The Morrow Project is a straight-up PA setting. Except the PCs aren't from that setting. They were put in stasis before the fall. The idea is they are a well-trained, well equipped team that's supposed to help rebuild things immediately after the collapse. Only… they don't wake up for 150 years. This is closer to what you are saying you don't want. This is kind of what I consider a "baseline" for PA.
Deadlands is a setting that sort of resembled wild west fiction, except with magic. Technically, it isn't considered a (PA) setting. But if you look at the game's timeline, magic is introduced. Chaos ensued. Now you have magic-users and gunslingers and shaman and… Yeah. It is a PA world. Or it would be to anyone who lived through the introduction of magic. The idea here would be to explore not the PA aspects, but how life differs in the 1800s of this world with the 1800s of real history.
ShadowRun like Deadlands, introduces magic to a futuristic sci-fi world in a big cataclysmic event. Again not technically a PA RPG, but given how dark the world is in SR, I think the label fits. By shifting from the out-of-box timeline to one right after the introduction of magic into the world, it would be hard to argue against it as a PA setting. I mean, nations collapsed, entire regions of the world became uninhabitable… So again we could use this as a way to explore how the mega-corps rose to power over nations, and how the fantasy elements vied for power with existing entities.
Another take is Numenera. This is closer to a true fantasy world, except that artifacts are everywhere from a previous, high-tech, age. That age left behind things like nanobots and other technobabbly-goodness that now acts like magic, since no one can really understand it anymore. Again, though, it isn't technically presented as a PA setting. It was more of a "high fantasy RPGs are quirky because they introduce so many historic anachronisms. So solved that by…" But given that the previous ages were high-science and this age is basically not, it can be considered in the PA realm.

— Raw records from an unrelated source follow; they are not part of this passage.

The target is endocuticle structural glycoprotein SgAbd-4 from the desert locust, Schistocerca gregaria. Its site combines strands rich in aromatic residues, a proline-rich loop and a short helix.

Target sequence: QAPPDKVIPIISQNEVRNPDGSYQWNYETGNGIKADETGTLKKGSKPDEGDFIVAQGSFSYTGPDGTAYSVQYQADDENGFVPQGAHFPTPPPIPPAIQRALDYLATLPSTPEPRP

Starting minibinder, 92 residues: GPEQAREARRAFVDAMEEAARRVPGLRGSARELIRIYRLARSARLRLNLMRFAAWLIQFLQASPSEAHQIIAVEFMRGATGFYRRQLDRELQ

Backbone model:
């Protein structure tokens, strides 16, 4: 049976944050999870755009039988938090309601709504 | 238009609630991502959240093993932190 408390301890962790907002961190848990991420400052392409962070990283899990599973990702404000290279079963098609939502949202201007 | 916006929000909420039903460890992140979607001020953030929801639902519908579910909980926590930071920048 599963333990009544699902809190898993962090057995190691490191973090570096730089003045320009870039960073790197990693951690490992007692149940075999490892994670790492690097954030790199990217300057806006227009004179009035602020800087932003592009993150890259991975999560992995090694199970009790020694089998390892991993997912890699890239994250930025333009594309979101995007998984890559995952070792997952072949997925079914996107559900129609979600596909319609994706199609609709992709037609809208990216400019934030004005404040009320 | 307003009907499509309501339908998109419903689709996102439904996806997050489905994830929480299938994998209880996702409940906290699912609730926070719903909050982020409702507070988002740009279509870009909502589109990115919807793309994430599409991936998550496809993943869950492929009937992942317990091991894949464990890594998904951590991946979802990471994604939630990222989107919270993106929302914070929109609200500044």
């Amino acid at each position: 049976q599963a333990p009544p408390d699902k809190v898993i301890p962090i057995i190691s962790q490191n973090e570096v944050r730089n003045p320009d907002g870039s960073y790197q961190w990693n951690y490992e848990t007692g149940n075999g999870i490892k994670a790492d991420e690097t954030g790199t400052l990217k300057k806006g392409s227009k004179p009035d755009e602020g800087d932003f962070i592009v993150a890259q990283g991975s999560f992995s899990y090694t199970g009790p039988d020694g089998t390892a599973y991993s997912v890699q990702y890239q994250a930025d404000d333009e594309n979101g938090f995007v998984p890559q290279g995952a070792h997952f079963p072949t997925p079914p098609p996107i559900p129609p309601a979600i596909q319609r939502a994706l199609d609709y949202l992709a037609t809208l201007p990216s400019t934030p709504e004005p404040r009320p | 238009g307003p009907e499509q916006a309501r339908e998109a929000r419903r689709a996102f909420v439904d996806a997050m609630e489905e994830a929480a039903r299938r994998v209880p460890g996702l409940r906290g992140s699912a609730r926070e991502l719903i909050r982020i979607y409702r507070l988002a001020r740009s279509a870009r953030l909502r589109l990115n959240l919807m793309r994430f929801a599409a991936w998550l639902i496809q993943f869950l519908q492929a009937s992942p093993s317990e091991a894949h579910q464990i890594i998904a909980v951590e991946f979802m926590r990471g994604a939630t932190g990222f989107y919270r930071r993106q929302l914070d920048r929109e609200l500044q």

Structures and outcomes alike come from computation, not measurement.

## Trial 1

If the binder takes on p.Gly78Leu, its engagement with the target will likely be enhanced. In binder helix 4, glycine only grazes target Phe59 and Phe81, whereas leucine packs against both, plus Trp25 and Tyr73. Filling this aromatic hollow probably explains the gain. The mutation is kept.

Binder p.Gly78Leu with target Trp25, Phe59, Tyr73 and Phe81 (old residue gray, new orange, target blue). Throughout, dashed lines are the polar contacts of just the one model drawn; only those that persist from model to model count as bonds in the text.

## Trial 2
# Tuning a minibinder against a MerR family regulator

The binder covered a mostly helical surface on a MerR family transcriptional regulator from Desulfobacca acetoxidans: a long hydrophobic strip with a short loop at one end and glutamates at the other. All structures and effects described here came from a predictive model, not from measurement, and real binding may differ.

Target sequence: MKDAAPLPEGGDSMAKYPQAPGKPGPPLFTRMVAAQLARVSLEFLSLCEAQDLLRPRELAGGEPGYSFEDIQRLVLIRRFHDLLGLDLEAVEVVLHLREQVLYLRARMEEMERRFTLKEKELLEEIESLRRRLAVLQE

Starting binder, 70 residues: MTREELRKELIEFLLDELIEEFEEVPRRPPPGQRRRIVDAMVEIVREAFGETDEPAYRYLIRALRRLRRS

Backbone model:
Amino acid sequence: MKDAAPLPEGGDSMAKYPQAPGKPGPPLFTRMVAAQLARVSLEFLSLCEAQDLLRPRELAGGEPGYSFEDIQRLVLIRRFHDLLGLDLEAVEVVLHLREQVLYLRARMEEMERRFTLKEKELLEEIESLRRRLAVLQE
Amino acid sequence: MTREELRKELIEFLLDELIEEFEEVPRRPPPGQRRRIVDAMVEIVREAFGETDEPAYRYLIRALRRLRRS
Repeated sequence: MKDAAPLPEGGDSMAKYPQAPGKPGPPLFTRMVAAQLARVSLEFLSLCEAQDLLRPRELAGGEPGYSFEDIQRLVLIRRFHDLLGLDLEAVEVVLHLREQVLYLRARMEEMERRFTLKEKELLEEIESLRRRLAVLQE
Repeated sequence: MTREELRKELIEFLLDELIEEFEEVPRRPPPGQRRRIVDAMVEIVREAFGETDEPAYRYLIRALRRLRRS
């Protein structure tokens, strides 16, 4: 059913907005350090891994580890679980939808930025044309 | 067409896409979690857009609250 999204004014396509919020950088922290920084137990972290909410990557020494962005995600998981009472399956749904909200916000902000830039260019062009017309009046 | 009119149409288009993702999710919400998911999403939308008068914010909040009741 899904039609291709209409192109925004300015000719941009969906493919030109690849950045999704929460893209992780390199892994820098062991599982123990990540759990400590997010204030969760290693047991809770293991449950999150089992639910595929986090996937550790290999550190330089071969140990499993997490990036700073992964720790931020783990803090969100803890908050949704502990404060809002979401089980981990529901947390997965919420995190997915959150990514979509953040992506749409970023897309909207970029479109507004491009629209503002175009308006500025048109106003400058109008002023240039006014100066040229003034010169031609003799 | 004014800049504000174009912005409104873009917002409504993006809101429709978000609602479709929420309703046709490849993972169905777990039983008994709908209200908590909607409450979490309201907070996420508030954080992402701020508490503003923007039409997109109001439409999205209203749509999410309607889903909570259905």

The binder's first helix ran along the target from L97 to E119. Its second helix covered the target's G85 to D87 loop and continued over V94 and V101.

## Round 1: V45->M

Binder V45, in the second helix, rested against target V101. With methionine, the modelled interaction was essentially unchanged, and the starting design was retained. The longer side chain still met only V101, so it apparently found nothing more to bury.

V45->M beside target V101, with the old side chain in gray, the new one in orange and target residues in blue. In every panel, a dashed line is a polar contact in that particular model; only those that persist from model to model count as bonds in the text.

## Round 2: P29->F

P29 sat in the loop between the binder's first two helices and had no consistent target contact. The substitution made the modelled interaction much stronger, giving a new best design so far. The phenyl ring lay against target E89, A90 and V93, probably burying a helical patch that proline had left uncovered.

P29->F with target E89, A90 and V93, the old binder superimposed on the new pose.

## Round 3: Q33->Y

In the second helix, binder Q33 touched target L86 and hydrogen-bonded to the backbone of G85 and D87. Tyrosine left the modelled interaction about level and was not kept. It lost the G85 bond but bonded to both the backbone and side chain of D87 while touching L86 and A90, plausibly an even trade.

I think the above advice, "Don't say apocalypse", is key, no matter what. Sure, you need to keep at least some tropes, like the difficulties in acquiring high-end goods without a global economy, or the lack of high quality medicines, or the reduction in personal safety… But if you just set the game in a smallish town, with no mention of an apocalypse, then the players will explore that world without acting out the tropes. Eventually, they'll figure it out if they explore well enough and you describe it right. But they won't know at first.
Another idea that may help you is to look at the key, obvious, tropes from the PA worlds, then decide how to subvert those tropes. Especially the ones that don't make sense to you. Like "Mad Max" has muscle cars that get like 5 miles to the gallon, and everyone has one and everyone guns their engines constantly like gas is essentially free. So how does that work? What's the trick here? How can you use that to mess with the heads of anyone trying to understand the PA genre you're using?